[Source records]
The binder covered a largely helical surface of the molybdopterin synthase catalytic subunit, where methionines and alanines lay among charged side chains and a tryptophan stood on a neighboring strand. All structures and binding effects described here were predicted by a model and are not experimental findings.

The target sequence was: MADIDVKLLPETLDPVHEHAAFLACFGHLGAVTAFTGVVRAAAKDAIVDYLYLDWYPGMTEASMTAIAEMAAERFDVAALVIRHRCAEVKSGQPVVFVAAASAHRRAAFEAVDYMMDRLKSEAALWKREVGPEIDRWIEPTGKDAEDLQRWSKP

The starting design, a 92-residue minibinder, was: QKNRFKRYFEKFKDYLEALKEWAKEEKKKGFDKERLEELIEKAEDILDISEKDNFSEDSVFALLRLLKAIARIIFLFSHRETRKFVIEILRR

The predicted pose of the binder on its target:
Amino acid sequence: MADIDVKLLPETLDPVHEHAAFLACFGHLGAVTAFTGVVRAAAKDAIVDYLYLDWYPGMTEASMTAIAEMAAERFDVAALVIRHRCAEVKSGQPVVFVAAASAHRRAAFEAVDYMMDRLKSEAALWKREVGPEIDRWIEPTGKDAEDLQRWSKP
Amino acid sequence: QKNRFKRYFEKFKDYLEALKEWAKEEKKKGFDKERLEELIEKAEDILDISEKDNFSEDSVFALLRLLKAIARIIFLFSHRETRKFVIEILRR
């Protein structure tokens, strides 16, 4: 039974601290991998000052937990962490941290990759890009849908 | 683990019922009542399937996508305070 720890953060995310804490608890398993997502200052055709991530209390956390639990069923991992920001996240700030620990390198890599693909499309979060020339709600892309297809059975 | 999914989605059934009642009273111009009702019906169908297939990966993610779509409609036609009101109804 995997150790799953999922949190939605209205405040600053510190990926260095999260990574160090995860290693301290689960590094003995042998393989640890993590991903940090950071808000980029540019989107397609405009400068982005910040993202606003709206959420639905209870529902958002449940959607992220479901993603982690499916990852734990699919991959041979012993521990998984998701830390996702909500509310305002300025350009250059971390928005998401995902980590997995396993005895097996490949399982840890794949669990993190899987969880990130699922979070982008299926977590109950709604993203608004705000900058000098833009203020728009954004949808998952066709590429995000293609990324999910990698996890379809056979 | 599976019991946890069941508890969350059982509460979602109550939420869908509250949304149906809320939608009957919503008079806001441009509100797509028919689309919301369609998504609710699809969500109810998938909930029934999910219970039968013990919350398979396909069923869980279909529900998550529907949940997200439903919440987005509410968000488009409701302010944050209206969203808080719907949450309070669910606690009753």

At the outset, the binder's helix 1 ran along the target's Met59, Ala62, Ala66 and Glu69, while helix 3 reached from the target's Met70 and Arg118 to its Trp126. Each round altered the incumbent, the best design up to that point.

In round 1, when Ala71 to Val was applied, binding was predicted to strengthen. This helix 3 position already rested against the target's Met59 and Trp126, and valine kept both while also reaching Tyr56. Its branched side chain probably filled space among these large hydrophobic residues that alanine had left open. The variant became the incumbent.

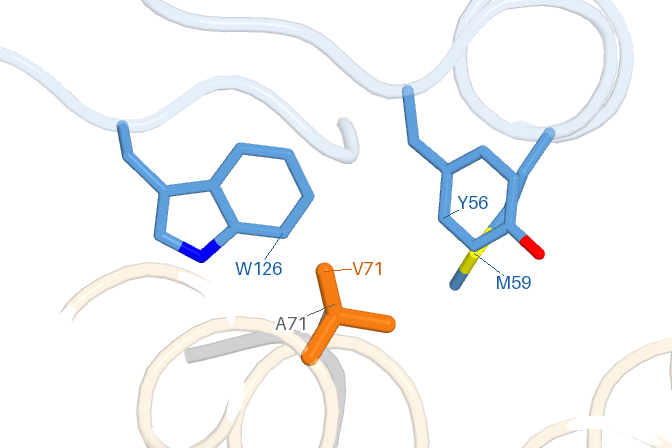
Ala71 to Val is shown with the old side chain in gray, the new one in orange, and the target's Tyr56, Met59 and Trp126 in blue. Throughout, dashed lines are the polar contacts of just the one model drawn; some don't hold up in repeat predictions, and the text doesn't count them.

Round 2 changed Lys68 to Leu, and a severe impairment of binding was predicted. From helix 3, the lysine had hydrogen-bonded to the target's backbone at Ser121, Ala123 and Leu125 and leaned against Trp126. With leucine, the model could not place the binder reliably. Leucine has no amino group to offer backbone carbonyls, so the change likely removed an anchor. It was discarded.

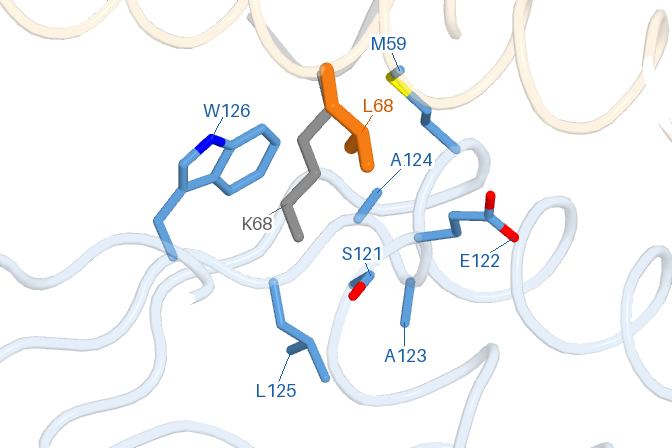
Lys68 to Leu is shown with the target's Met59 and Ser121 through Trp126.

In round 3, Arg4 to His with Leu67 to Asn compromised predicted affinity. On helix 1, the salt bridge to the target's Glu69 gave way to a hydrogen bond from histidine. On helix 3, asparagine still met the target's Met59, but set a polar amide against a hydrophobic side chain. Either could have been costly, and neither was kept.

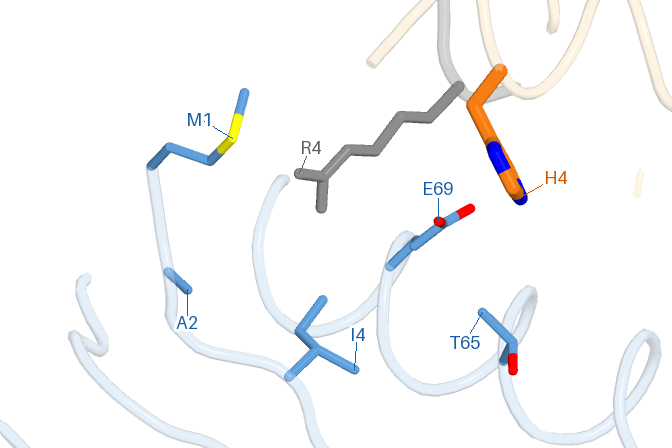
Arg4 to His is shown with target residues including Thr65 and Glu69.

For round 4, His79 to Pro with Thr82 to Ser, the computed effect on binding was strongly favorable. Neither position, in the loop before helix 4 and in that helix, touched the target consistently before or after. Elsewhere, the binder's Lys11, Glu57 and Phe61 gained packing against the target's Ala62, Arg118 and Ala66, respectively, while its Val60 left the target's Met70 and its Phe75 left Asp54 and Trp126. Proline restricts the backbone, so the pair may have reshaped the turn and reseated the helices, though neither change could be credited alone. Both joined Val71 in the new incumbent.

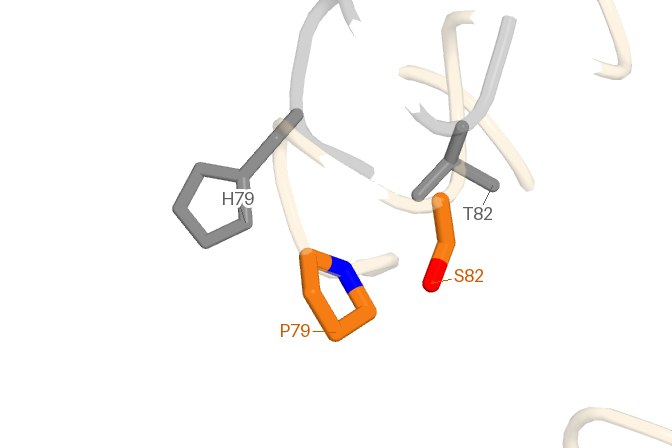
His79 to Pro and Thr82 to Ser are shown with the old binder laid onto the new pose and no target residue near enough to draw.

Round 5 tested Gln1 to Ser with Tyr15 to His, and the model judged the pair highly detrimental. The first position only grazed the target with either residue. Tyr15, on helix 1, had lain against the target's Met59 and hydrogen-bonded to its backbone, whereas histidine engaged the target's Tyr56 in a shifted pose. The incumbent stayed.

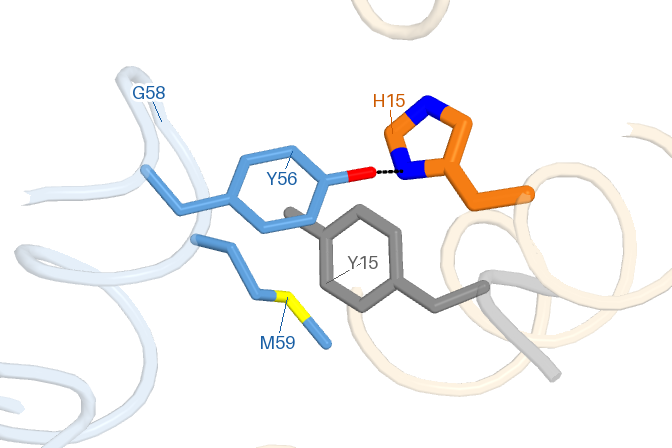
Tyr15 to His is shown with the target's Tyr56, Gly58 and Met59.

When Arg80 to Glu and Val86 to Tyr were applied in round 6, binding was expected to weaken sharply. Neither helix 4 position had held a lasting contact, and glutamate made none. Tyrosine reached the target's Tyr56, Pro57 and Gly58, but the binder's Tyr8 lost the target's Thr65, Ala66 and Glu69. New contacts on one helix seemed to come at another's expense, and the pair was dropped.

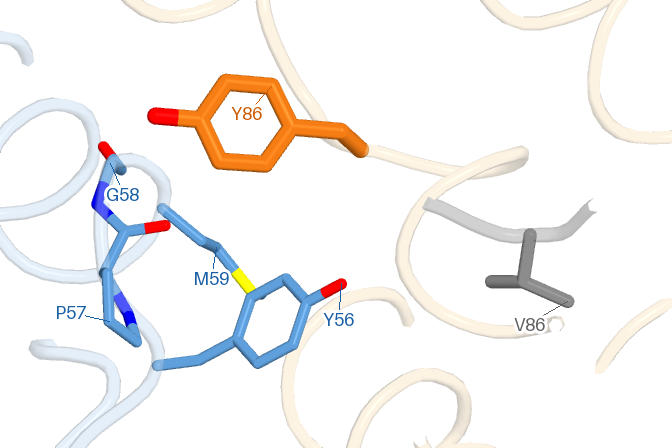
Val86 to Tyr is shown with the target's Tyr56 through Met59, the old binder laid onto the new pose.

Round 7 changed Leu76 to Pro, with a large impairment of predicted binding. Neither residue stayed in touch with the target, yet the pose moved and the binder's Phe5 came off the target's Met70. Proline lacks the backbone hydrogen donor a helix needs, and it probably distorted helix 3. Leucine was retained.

=== Required action ===
All lines that contain the word "MADIDVKLLPETLDPVHEHAAFLACFGHLGAVTAFTGVVRAAAKDAIVDYLYLDWYPGMTEASMTAIAEMAAERFDVAALVIRHRCAEVKSGQPVVFVAAASAHRRAAFEAVDYMMDRLKSEAALWKREVGPEIDRWIEPTGKDAEDLQRWSKP" must be copied from the records above.

=== Response area ===
The target sequence was: MADIDVKLLPETLDPVHEHAAFLACFGHLGAVTAFTGVVRAAAKDAIVDYLYLDWYPGMTEASMTAIAEMAAERFDVAALVIRHRCAEVKSGQPVVFVAAASAHRRAAFEAVDYMMDRLKSEAALWKREVGPEIDRWIEPTGKDAEDLQRWSKP
Amino acid sequence: MADIDVKLLPETLDPVHEHAAFLACFGHLGAVTAFTGVVRAAAKDAIVDYLYLDWYPGMTEASMTAIAEMAAERFDVAALVIRHRCAEVKSGQPVVFVAAASAHRRAAFEAVDYMMDRLKSEAALWKREVGPEIDRWIEPTGKDAEDLQRWSKP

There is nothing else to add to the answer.